Mainstream's product is made locally with all-natural ingredients and comes in a range of sizes to suit smolts (baby fish) to ravenous adults. "We have to change the pellet size gradually. Fish are very boring they want the same thing every day."
He's assisted by colleague Ann-Marie Charleson, fellow scientist and former lecturer who has just become the company's operations director.
The Orkney site manager is Andy McLaren, a man who relocated from the English south coast 20 years ago with his boat and diving gear.
Prior to salmon farming he made a living diving for fruits of the sea like scallops and when they were out of season for the thousands of tons of steam coal lying on the bed of Scapa Flow.
At the end of the First World War the 70 interned ships of the German battle fleet scuppered themselves in the Flow.
A resourceful scrap merchant by the name of Cox salvaged most of them by pumping air into their hulls and floating them upside down to a Scottish breaker's yard. Their huge coal stocks were left on the ocean floor and it burns as well today as it did in 1918.
The salmon pens are clustered in groups of eight to ten in bays around the Orkneys. Each holds from 10,000 to 20,000 fish in various states of maturity up to their harvesting age of about two years. By this time they're strong, vigorous fish weighing 10 to 12 pounds.
The salmon have to be protected from their greatest predator, the seal, by a high frequency bleeper attached to the pens.
Mr Tait said: "Left unprotected a seal will 'punch' into the pen's net and bite out the salmon's liver and other vital organs."
Nursing a tender up to a pen and engaging the blower to throw in tons of fish pellets can be a challenge in a big swell but it's nothing compared to the challenge of Mainstream's environmental director Robin Miller.

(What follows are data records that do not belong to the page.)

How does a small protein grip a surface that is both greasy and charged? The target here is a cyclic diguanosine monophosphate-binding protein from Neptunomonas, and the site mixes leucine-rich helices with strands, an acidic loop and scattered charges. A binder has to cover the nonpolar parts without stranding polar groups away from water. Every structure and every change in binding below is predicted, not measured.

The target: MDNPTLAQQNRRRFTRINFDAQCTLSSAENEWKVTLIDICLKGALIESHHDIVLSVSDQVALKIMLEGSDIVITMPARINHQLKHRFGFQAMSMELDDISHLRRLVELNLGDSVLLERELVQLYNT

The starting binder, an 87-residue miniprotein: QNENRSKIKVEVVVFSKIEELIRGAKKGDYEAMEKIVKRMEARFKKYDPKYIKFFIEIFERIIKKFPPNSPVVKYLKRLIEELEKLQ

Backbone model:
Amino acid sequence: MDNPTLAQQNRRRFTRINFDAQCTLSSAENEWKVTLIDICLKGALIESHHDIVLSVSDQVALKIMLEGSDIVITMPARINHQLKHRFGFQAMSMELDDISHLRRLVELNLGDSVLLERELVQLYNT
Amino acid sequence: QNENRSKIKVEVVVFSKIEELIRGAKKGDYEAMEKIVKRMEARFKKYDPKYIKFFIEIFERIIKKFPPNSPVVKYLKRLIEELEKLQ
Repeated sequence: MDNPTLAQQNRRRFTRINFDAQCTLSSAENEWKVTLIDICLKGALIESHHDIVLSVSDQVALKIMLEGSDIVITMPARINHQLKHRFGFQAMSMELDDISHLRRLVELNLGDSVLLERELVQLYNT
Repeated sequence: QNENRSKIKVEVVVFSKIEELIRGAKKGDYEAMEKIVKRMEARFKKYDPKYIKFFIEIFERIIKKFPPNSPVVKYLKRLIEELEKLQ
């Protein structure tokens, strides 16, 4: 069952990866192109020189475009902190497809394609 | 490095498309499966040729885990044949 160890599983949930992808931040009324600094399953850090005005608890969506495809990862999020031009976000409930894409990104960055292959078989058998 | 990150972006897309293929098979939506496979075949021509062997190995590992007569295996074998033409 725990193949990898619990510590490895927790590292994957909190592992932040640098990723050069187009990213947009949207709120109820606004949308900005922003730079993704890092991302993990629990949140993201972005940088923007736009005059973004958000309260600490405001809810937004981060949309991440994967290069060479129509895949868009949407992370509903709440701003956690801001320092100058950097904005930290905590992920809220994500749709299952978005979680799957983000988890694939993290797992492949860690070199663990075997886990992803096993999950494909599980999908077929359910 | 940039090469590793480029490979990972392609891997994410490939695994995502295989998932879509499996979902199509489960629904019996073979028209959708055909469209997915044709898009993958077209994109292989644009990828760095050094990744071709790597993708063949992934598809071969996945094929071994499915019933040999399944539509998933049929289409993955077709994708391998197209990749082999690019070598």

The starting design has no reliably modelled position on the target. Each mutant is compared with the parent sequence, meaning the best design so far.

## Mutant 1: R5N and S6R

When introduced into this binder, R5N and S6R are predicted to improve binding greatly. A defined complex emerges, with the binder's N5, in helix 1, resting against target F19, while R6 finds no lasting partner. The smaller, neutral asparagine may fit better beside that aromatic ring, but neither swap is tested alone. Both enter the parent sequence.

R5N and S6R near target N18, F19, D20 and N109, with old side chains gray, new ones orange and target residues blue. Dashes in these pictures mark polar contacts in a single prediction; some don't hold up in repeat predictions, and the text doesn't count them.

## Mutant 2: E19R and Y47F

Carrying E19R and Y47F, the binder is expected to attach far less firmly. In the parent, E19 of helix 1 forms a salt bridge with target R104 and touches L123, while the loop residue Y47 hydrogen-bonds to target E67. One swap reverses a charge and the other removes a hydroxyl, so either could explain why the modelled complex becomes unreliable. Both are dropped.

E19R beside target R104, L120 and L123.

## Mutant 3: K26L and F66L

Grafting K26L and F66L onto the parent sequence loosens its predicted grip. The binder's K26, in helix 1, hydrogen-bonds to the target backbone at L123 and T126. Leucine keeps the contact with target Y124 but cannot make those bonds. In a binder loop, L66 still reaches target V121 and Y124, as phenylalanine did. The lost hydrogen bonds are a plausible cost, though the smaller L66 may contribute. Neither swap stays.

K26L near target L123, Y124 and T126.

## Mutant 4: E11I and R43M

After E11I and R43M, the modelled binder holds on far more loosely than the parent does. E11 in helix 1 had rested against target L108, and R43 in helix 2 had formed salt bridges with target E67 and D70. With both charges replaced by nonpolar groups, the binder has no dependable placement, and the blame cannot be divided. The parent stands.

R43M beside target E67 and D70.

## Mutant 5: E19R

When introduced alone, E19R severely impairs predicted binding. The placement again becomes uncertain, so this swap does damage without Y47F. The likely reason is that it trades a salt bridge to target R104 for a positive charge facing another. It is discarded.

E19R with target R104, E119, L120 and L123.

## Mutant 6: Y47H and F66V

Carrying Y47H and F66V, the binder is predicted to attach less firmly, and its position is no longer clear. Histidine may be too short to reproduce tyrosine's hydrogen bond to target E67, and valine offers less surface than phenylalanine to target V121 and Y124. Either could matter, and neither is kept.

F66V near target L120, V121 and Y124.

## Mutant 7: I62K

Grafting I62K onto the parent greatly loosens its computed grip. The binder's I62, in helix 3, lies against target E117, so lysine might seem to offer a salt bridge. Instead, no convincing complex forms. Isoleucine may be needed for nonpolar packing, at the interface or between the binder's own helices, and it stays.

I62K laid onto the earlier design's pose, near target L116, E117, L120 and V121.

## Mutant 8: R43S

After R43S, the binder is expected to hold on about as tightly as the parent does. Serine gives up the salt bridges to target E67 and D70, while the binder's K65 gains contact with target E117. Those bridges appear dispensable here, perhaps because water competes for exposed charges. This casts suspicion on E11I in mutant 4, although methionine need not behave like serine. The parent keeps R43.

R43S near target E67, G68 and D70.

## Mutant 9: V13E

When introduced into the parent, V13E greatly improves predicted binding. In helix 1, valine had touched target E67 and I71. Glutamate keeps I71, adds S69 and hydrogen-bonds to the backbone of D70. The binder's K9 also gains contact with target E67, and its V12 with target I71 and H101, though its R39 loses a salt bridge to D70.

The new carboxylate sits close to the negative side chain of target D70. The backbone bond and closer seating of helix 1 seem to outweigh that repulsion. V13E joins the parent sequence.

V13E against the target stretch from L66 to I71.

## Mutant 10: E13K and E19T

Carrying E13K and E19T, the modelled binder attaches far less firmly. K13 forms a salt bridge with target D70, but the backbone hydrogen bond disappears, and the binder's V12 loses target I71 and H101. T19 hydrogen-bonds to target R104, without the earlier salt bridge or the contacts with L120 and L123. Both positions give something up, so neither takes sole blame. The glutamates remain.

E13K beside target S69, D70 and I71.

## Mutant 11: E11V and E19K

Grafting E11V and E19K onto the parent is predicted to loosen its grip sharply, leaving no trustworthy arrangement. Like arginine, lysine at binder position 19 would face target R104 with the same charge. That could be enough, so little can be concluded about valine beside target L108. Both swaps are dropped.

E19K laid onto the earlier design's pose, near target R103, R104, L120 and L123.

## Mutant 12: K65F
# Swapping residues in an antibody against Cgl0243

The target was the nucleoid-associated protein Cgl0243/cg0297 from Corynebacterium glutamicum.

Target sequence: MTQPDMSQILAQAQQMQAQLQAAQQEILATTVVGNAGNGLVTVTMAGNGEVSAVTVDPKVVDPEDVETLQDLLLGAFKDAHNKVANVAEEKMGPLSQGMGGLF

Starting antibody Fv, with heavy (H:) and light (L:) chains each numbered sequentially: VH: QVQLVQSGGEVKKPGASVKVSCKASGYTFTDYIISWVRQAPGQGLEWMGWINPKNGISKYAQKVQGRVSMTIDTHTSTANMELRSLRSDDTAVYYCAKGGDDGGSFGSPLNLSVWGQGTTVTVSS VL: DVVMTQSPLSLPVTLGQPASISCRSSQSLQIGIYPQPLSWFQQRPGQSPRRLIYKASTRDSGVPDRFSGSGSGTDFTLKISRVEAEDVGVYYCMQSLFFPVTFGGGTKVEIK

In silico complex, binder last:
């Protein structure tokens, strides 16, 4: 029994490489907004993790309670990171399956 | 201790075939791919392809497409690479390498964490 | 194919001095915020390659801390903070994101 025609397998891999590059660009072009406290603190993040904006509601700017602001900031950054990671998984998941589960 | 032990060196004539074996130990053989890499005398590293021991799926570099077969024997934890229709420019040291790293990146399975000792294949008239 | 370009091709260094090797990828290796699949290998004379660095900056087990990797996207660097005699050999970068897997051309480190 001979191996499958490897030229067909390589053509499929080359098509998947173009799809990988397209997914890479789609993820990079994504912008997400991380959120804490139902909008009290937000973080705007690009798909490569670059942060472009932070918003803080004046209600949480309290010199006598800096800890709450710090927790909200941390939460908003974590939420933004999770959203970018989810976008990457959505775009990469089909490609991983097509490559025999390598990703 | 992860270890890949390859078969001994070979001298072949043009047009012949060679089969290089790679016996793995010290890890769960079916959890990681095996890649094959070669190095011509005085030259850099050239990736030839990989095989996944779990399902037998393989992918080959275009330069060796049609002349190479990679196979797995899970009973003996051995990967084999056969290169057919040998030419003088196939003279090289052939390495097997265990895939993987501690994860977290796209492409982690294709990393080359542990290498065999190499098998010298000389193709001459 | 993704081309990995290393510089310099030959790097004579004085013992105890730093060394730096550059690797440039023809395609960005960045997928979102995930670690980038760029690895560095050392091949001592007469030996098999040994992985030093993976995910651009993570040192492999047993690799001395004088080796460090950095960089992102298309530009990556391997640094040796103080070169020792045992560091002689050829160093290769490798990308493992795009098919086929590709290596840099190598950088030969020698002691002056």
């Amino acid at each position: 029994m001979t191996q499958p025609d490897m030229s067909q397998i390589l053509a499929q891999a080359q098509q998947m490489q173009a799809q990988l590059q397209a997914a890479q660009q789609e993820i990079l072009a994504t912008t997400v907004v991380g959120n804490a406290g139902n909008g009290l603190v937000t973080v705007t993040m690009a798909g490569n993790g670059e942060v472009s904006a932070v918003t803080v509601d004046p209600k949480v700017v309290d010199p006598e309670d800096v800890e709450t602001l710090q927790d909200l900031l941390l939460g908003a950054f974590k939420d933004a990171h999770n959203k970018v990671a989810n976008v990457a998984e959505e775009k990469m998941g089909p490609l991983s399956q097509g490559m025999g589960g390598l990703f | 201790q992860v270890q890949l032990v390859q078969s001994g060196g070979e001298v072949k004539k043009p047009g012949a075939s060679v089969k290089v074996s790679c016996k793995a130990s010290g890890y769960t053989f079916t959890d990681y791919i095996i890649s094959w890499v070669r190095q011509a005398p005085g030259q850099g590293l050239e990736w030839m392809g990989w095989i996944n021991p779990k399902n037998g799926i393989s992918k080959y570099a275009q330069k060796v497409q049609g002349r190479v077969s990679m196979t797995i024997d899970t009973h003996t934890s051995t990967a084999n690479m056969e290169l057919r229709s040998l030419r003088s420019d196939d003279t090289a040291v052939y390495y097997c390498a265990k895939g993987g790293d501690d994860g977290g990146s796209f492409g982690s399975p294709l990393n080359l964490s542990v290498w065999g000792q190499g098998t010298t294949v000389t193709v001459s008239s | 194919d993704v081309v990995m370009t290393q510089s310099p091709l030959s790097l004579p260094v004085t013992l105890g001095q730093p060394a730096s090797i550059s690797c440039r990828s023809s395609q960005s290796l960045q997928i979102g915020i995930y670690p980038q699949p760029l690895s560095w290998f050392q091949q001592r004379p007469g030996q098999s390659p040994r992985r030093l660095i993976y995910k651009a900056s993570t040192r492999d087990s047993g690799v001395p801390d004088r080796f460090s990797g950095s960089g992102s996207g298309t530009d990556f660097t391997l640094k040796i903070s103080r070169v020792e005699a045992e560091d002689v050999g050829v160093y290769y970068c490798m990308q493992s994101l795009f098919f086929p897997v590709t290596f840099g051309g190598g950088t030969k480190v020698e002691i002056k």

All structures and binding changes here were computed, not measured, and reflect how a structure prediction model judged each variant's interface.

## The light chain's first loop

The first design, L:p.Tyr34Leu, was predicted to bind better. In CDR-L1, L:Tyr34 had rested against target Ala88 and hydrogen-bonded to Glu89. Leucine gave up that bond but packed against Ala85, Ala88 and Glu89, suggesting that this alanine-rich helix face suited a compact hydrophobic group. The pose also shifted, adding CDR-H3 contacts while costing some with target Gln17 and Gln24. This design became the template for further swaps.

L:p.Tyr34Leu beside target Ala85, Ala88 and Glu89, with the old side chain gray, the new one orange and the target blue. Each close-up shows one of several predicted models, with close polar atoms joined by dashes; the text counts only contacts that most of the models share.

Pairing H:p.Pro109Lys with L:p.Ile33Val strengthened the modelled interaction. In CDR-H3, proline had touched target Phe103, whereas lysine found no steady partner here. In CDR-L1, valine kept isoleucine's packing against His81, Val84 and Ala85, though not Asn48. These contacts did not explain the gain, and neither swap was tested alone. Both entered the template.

A surgeon's son from Edinburgh who skipped medical school for environmental science, Mr Miller has to reconcile a commercial operation with some of the most extensive and stringent regulation in the world. He claims the amount of legislation affecting salmon farming is almost incalculable as so many bodies have an interest.
"Applying for planning permission to move the pens a short distance can take a couple of years," he said.
Fortunately, the Waitrose Select farm scheme has been constructed to anticipate and surmount the issues and fears that are part and parcel of a young industry.
Jeremy Langley understands these issues. He's a fish buyer whose holidays consist of sea-fishing trips where he wears the skin off his thumbs arresting his fishing line as the bait plummets to the ocean floor. "What do you think of the operation?" He asked me. "I'm so close to it after four years' work I'm not sure how it looks to an outsider. But I love fish and I want my kids to enjoy them too. That's why we have to build a sustainable industry."